En Rhénanie-Palatinat, la tendance est encore plus nette : 80.000 voix viennent d'anciens abstentionnistes, 50.000 de la CDU et 45.000 des partis extraparlementaires. A gauche, 37.000 voix viennent d'anciens électeurs du SPD, 12.000 de Die Linke et 5.000 des Verts. Soit un total de 54.000, un peu plus que la CDU, même si la plupart des électeurs de l'AfD viennent tout de même des rangs de la droite si l'on tient compte des 8.000 voix "prises" au FDP.

C'est en Saxe-Anhalt que le phénomène de siphonnage des voix des gauches par l'extrême-droite se fait le plus sentir. Ici l'AfD "prend" 101.000 voix à l'abstention, 54.000 aux partis extraparlementaires, dont une bonne partie provient certainement du parti néonazi NPD, en fort recul, et 38.000 à la CDU. Mais le parti d'extrême-droite reçoit aussi le renfort de 28.000 anciens électeurs de Die Linke, 20.000 du SPD et 3.000 des Verts. Soit un total cumulé de 51.000 voix provenant de la gauche, donc plus que la droite, même en tenant compte d'un transfert de 6.000 voix de la part du FDP.

L'examen détaillé de ces transferts de voix met en évidence un caractère "attrape-tout" de l'AfD qui, globalement, prend des voix chez la droite, chez la gauche, et attire ceux qui avaient pris l'habitude de déserter les urnes. Mais le fait qu'il en prenne autant à gauche n'a rien d'anecdotique tant les postions qu'il exprime sur les questions de société et d'immigration sont éloignées de celles tenues par les partis de gauche en général, et par Die Linke et les Verts en particulier.

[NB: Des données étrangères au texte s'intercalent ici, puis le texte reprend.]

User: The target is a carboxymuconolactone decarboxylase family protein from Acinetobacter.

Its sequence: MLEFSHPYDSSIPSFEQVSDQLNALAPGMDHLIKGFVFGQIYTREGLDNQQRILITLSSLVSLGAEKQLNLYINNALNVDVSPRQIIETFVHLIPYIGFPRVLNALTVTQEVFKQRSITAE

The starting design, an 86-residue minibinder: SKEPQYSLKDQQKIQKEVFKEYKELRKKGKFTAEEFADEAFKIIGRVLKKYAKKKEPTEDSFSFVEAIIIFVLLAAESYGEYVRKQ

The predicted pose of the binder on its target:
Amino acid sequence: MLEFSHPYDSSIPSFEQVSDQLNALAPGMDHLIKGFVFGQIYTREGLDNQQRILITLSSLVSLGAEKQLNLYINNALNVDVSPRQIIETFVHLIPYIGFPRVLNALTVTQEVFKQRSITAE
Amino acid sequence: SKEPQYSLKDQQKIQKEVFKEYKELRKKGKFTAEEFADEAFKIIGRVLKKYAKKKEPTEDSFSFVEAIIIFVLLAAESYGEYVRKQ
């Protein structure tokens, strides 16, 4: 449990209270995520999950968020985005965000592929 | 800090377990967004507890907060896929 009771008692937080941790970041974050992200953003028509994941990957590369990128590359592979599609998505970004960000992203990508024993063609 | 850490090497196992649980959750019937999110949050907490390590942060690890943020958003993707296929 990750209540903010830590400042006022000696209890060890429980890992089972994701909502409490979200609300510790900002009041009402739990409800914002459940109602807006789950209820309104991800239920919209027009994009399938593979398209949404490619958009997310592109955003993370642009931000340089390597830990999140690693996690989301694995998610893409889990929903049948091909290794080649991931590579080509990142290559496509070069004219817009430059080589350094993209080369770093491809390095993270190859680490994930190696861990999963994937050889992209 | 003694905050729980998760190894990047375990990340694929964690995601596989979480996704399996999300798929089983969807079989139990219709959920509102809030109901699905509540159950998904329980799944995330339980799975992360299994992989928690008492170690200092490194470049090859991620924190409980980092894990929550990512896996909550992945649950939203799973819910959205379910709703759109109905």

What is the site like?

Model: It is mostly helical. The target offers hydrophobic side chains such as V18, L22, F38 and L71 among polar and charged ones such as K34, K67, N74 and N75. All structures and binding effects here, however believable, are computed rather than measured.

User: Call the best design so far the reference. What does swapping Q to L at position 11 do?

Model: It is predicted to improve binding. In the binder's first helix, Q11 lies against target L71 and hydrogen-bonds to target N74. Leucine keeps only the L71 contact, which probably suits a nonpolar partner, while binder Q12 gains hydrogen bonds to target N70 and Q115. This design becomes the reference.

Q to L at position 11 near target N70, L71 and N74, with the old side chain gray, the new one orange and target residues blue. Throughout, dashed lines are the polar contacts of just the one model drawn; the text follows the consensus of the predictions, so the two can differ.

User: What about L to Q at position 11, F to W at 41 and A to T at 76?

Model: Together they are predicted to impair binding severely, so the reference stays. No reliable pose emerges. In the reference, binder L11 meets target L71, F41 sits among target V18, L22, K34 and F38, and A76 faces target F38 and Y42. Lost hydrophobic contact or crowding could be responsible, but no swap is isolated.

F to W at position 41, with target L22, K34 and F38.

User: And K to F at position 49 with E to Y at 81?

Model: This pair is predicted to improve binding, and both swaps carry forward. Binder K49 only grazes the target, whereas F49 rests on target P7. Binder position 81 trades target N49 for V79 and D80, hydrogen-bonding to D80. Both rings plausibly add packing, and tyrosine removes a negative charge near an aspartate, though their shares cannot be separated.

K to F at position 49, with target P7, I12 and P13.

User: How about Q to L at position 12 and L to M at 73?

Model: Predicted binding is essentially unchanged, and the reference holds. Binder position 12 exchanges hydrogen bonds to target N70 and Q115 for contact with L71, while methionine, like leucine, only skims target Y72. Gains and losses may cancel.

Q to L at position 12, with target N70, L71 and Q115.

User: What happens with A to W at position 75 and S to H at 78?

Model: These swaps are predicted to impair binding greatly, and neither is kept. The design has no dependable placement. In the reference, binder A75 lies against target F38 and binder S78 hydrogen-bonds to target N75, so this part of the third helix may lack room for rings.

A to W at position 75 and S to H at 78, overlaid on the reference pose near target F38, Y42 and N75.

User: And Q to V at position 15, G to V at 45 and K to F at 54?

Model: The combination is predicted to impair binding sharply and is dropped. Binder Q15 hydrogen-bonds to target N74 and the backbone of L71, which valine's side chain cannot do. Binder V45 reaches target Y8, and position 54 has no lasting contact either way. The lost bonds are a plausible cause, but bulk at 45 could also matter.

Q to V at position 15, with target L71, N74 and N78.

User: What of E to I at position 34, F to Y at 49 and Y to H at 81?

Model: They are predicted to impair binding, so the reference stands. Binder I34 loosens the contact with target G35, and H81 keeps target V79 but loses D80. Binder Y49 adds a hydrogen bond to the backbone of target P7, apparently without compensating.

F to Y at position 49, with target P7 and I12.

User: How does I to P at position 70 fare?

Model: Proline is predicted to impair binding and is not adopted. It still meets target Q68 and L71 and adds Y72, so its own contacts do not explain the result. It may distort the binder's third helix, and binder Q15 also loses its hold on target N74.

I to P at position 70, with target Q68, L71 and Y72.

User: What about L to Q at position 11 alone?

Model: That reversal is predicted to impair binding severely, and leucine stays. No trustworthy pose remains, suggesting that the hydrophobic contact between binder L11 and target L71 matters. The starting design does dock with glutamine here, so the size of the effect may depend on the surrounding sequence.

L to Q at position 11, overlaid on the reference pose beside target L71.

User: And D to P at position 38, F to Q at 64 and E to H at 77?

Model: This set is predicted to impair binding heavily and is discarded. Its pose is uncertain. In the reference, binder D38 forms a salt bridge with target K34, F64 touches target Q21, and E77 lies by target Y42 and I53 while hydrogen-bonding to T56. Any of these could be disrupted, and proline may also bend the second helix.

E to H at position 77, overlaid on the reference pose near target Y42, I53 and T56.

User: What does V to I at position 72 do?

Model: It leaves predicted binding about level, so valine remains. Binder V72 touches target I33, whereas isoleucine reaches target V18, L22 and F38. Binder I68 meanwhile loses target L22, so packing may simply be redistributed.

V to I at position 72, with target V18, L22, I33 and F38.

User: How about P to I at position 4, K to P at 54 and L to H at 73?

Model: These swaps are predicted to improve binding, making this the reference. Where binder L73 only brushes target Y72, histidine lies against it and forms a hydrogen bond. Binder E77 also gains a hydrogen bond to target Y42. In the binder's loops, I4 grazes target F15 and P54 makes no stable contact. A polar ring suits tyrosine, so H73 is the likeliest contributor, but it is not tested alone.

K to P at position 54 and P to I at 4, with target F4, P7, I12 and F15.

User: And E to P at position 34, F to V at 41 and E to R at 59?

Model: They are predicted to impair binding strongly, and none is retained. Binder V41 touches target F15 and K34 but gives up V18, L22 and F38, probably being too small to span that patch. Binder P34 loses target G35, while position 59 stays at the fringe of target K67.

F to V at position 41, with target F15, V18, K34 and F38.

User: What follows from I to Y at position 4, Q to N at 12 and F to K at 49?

L'AfD semble être le receptacle de ceux qui sont éloignés de la vie politique. Le parti arrive en tête parmi les primo-votants en Saxe-Anhalt. Il obtient des résultats élevés dans toutes les classes d'âges en dehors des électeurs âgés de 70 ans et plus, les plus participationnistes. Bien qu'il soit fortement présent dans toutes les catégories sociales de la population, il obtient ses résultats les plus élevés parmi les ouvriers et les chômeurs (jusqu'à, respectivement, 35 et 36 % en Saxe-Anhalt).

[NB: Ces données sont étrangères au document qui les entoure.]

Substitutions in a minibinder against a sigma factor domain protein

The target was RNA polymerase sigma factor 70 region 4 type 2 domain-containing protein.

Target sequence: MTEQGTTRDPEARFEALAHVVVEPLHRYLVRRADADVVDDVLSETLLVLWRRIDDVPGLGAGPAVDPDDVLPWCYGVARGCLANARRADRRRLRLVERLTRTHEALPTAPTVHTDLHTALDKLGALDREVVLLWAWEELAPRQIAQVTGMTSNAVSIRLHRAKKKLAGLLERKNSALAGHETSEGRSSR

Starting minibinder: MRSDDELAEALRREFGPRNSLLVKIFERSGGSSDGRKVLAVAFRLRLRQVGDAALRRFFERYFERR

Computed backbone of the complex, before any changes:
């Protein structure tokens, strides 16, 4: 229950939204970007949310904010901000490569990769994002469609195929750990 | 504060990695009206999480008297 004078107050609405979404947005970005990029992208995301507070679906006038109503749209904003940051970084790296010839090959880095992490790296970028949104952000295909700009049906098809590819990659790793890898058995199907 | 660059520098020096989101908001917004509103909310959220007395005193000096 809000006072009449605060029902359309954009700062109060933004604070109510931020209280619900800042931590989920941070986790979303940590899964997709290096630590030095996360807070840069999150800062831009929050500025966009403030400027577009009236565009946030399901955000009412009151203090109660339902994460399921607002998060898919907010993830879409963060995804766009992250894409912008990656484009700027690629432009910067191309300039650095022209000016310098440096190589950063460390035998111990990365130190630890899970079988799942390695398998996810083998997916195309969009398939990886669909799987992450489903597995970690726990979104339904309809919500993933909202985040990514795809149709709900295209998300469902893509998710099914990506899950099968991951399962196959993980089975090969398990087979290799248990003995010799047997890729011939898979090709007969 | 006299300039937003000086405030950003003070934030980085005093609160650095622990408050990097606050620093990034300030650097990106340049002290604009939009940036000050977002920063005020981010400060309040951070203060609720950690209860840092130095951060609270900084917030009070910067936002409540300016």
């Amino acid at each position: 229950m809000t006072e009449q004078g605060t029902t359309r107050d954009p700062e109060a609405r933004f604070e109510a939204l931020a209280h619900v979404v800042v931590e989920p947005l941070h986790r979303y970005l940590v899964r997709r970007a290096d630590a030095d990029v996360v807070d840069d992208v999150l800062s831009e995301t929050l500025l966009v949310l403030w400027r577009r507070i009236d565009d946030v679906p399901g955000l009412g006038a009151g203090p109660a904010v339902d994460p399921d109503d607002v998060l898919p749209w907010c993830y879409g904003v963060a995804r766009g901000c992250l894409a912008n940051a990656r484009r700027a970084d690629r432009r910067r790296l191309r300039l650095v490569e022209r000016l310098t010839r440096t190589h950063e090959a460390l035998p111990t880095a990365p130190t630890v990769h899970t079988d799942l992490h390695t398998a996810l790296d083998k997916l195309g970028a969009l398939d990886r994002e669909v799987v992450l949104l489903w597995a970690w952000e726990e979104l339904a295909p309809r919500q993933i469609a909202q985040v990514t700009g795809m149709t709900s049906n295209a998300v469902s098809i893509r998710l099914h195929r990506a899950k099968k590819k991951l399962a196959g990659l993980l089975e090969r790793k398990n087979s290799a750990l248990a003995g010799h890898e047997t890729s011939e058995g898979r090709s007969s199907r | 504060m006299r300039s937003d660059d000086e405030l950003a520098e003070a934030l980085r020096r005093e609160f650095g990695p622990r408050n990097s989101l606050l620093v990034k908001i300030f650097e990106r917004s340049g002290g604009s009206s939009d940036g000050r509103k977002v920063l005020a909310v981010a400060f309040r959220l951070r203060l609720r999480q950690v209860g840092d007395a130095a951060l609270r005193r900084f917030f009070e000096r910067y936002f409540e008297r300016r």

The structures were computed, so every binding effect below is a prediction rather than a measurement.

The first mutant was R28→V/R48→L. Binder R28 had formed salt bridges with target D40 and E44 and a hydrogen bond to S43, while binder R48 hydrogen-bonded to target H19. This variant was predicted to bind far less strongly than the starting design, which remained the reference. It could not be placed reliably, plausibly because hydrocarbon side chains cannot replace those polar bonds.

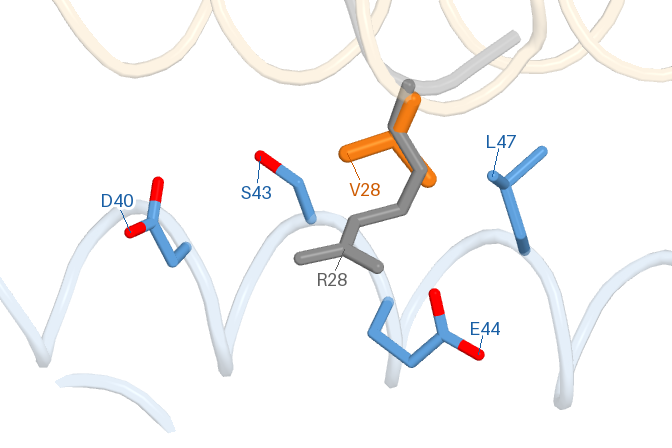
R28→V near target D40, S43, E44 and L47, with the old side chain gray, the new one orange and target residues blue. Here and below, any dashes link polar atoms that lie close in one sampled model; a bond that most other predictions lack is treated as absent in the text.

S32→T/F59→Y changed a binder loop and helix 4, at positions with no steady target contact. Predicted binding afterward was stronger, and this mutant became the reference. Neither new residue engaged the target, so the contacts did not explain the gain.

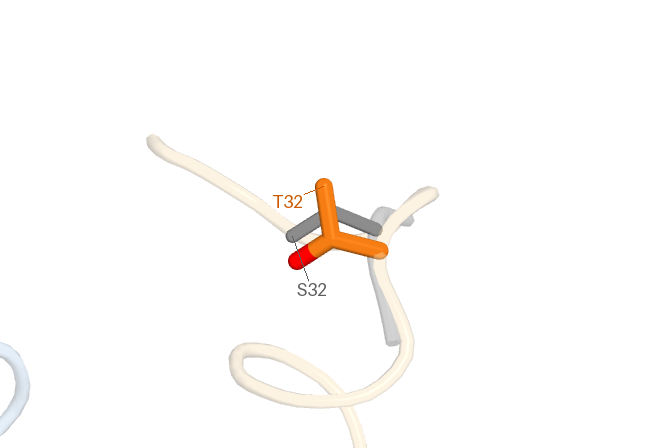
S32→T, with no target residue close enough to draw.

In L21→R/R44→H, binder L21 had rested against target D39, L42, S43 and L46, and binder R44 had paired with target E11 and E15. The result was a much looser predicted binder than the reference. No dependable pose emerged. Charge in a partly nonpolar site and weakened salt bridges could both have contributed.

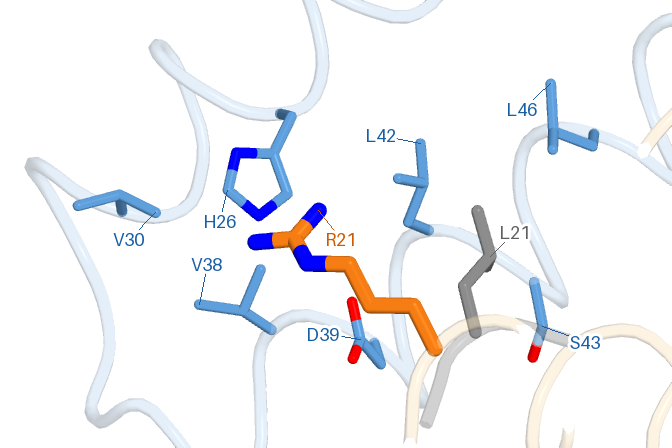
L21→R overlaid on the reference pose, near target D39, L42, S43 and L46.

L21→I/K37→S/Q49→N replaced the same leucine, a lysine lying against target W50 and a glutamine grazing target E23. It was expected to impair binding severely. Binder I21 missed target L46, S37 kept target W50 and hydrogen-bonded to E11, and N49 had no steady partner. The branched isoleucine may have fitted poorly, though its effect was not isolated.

L'ascension de l'AfD représente donc un défi pour les gauches, et pour Die Linke en particulier, car ce parti revendique aussi une forme d'opposition au système politique en place, bien que sa participation aux exécutifs de certains länder orientaux ait suscité beaucoup de déceptions. Il est avéré que dans le périmètre de l'ex-RDA, où Die Linke obtient traditionnellement ses meilleurs résultats, son succès repose avant toute chose sur la fédération des mécontentements, de ceux s'estiment laissés pour compte. Aujourd'hui, ce parti semble dépassé par une force d'extrême-droite qui semble mieux incarner le rejet du système et capter les mécontents.